In looking over the composition of my portfolio the other day, I noticed that I have a very small allocation made to the consumer discretionary sector. If the economy is indeed recovering, this needs to be corrected in order to take advantage of steady, and hopefully growing, consumer spending. Here are two retailers with low valuations and that are priced significantly under analysts' price targets.
Guess, Inc. (NYSE:GES) -
"Guess, Inc. designs, markets, distributes, and licenses lifestyle collections of apparel and accessories for men, women, and children. It offers collections of denim and cotton clothing, including jeans, pants, overalls, skirts, dresses, shorts, blouses, shirts, jackets, and knitwear". (Yahoo Finance)
4 reasons Guess is very cheap at under $29 a share:
- The company has a pristine balance sheet with $4.50 a share in net cash on the books.

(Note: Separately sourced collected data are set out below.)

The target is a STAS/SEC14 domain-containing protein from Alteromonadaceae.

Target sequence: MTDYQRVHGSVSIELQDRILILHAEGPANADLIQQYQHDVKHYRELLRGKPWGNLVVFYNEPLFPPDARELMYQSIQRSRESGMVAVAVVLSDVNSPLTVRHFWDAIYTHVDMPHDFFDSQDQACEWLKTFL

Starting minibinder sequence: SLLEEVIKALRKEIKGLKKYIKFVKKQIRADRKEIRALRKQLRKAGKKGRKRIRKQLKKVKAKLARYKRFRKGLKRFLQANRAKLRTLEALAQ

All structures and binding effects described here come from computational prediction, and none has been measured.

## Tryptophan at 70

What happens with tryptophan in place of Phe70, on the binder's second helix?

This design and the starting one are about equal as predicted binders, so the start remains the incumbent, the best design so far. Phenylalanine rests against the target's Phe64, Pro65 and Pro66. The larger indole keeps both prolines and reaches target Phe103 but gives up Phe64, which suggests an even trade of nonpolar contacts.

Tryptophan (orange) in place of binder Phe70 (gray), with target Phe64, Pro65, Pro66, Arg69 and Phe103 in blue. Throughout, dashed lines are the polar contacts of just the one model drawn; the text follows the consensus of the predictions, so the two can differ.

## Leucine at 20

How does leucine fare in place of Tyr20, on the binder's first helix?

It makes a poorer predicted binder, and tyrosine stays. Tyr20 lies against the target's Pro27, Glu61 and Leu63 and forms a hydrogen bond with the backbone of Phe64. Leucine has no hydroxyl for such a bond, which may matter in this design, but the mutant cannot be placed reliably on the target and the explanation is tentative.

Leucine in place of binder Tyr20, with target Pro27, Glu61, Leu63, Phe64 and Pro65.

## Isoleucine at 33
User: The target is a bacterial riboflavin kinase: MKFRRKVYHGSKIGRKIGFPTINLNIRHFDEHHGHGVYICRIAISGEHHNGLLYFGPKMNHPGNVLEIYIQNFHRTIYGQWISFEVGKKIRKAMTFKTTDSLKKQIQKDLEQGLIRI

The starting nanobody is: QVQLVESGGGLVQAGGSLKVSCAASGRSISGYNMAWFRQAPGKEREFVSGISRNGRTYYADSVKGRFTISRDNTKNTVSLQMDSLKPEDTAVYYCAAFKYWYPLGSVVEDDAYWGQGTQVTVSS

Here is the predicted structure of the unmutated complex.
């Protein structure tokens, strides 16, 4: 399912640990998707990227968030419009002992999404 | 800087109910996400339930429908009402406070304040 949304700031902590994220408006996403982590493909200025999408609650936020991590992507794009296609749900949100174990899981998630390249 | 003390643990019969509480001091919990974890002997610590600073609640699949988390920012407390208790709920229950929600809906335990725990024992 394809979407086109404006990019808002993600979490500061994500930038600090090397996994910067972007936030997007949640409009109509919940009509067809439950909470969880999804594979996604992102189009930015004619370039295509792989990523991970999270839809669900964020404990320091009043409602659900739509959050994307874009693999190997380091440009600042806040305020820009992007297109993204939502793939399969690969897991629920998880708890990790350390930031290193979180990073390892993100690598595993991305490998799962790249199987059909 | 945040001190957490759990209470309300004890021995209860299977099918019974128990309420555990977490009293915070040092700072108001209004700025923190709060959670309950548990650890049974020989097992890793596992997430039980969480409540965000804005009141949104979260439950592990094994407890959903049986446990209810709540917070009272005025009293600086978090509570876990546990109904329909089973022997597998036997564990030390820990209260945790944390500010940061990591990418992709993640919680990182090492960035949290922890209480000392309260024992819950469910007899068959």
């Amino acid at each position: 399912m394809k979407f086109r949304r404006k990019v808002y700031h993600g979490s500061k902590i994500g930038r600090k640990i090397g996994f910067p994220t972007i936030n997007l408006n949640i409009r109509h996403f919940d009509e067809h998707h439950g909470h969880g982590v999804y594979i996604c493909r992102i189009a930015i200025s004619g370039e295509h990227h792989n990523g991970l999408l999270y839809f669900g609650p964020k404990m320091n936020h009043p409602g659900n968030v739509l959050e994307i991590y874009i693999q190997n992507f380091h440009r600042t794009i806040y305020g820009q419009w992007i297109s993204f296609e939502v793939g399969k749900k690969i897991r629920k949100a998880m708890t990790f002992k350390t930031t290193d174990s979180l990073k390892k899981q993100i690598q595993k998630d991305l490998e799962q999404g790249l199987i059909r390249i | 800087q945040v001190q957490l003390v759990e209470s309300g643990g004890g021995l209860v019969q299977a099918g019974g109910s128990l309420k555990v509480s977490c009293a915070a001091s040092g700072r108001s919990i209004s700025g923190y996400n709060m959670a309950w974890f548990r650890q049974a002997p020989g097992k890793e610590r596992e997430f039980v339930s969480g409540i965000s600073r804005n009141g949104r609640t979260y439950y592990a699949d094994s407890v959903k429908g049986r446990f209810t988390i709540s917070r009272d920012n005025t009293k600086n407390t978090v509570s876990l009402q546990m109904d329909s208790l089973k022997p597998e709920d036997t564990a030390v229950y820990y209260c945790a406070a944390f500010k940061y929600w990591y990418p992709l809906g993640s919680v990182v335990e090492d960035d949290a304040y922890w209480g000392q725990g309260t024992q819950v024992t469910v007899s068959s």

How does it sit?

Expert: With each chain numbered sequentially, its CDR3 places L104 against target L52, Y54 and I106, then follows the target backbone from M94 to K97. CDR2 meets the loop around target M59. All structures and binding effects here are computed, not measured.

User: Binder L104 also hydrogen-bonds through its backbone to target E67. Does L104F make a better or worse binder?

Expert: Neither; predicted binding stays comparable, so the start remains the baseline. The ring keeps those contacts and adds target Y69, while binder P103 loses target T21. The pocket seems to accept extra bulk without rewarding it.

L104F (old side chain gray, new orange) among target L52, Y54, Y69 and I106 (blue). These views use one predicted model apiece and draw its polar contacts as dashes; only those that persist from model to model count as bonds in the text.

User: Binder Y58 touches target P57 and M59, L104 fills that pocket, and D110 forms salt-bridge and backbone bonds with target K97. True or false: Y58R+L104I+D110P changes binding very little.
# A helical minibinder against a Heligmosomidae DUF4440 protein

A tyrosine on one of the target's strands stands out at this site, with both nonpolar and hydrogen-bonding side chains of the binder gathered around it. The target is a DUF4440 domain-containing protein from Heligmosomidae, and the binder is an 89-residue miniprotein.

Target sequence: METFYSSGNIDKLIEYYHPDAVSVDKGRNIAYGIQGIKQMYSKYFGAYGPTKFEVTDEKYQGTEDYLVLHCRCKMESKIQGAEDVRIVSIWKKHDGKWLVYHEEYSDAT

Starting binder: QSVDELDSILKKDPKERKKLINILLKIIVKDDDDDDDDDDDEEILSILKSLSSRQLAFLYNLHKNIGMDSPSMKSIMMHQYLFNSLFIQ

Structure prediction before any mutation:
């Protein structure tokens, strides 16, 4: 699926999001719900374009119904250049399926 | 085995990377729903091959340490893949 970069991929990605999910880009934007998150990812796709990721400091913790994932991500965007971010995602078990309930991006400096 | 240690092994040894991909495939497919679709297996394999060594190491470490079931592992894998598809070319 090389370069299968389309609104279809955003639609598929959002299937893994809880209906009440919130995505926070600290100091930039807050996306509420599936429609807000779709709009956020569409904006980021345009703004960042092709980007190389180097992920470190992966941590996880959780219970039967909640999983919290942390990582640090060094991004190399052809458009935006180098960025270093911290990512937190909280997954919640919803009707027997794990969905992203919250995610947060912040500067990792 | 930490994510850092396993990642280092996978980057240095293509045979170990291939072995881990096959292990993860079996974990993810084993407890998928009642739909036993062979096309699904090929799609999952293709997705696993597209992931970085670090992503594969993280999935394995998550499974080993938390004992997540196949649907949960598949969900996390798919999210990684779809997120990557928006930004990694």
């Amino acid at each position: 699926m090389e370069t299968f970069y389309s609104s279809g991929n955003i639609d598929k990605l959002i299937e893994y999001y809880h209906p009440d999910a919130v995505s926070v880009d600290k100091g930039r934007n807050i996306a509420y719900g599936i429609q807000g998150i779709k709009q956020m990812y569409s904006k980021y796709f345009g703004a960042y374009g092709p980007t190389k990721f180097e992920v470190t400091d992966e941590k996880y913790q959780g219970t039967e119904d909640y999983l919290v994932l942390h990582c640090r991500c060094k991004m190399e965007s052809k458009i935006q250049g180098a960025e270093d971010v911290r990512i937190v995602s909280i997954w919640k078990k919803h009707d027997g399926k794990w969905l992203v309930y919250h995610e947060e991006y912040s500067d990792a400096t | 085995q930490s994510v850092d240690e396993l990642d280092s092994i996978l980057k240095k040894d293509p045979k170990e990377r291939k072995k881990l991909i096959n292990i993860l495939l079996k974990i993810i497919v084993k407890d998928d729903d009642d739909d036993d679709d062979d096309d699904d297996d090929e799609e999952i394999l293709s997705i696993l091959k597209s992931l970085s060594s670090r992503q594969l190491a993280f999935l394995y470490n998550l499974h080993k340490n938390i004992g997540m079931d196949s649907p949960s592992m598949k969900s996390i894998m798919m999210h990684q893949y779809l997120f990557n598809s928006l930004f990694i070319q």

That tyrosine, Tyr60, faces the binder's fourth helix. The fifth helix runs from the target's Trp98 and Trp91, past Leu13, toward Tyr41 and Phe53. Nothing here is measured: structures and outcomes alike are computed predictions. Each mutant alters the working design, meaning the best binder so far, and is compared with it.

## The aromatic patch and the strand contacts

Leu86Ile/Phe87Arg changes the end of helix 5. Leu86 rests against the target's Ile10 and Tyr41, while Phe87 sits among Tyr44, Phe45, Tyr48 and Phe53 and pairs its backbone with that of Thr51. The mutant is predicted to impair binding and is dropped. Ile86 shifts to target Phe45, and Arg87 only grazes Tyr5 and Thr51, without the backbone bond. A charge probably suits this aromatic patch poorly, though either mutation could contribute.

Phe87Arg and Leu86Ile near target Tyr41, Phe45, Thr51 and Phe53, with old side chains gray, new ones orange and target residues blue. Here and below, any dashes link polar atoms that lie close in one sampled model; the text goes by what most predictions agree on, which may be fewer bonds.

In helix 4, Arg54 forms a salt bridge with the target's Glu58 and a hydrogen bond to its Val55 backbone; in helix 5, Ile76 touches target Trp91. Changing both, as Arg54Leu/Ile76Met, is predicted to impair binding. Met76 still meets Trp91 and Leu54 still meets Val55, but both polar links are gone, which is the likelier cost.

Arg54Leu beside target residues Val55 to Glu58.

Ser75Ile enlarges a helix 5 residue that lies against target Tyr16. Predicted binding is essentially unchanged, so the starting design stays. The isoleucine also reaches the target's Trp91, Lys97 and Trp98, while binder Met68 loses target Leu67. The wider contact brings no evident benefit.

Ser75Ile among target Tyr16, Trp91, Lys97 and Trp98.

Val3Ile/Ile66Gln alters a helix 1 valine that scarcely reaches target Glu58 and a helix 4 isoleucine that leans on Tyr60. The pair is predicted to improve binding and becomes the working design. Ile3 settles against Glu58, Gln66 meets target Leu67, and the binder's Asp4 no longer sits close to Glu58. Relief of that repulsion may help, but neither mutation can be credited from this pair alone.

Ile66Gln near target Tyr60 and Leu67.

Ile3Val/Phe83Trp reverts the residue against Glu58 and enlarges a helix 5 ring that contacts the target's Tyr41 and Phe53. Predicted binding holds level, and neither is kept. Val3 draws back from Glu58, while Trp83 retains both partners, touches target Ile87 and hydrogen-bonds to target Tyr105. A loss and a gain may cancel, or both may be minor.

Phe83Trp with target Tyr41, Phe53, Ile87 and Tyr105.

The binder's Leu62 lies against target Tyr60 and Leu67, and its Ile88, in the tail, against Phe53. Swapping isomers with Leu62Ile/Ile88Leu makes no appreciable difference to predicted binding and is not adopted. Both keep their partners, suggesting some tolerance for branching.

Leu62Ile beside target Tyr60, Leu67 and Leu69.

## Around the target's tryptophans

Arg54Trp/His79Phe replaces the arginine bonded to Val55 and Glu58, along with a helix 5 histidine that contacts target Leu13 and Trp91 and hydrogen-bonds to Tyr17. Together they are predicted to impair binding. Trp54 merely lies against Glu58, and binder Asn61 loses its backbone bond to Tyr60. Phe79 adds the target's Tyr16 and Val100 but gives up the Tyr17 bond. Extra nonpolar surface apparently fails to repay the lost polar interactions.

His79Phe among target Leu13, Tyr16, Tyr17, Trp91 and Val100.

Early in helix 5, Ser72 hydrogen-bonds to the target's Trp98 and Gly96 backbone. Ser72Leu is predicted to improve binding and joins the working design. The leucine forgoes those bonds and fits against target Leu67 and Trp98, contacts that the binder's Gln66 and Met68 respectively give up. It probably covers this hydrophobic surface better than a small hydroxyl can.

- It has a forward PE of under 9, which is a 40% discount to its five year average. The stock also looks like it is bottoming (See Chart)
- The mean analysts' price target on Guess is just under $39. It also yields 2.7%.
- The stock is selling at the bottom of its five year valuation range based on P/B, P/E, P/S and P/CF.
Deckers Outdoor (NYSE:DECK) -
"Deckers Outdoor Corporation engages in the design, manufacture, and marketing of footwear and accessories for outdoor activities and casual lifestyle use to men, women, and children. The company offers luxury footwear and accessories under the UGG brand name; high performance multi-sport shoes, rugged outdoor footwear, and sport sandals under the Teva brand name". (Yahoo Finance)
4 reasons Deckers is a buy at $82 a share:
- The company is rapidly increasing EPS. It made $4.03 in FY2010, and is expected to earn $5.03 in FY2011. Analysts have it notching $5.90 in EPS in FY2012.
- The median analysts' price target on Deckers is $121. Credit Suisse has an "Outperform" rating and a $127 price target on DECK.
- The company has grown earnings at more than a 28% annual clip over the last five years and now goes for just 1 times revenues.
- The company has beat analysts' estimates for 12 straight quarters. The average beat over consensus the last four quarters has been 14%. It also has a five year projected PEG of under 1 (.84).
Disclosure: I have no positions in any stocks mentioned, but may initiate a long position in GES over the next 72 hours.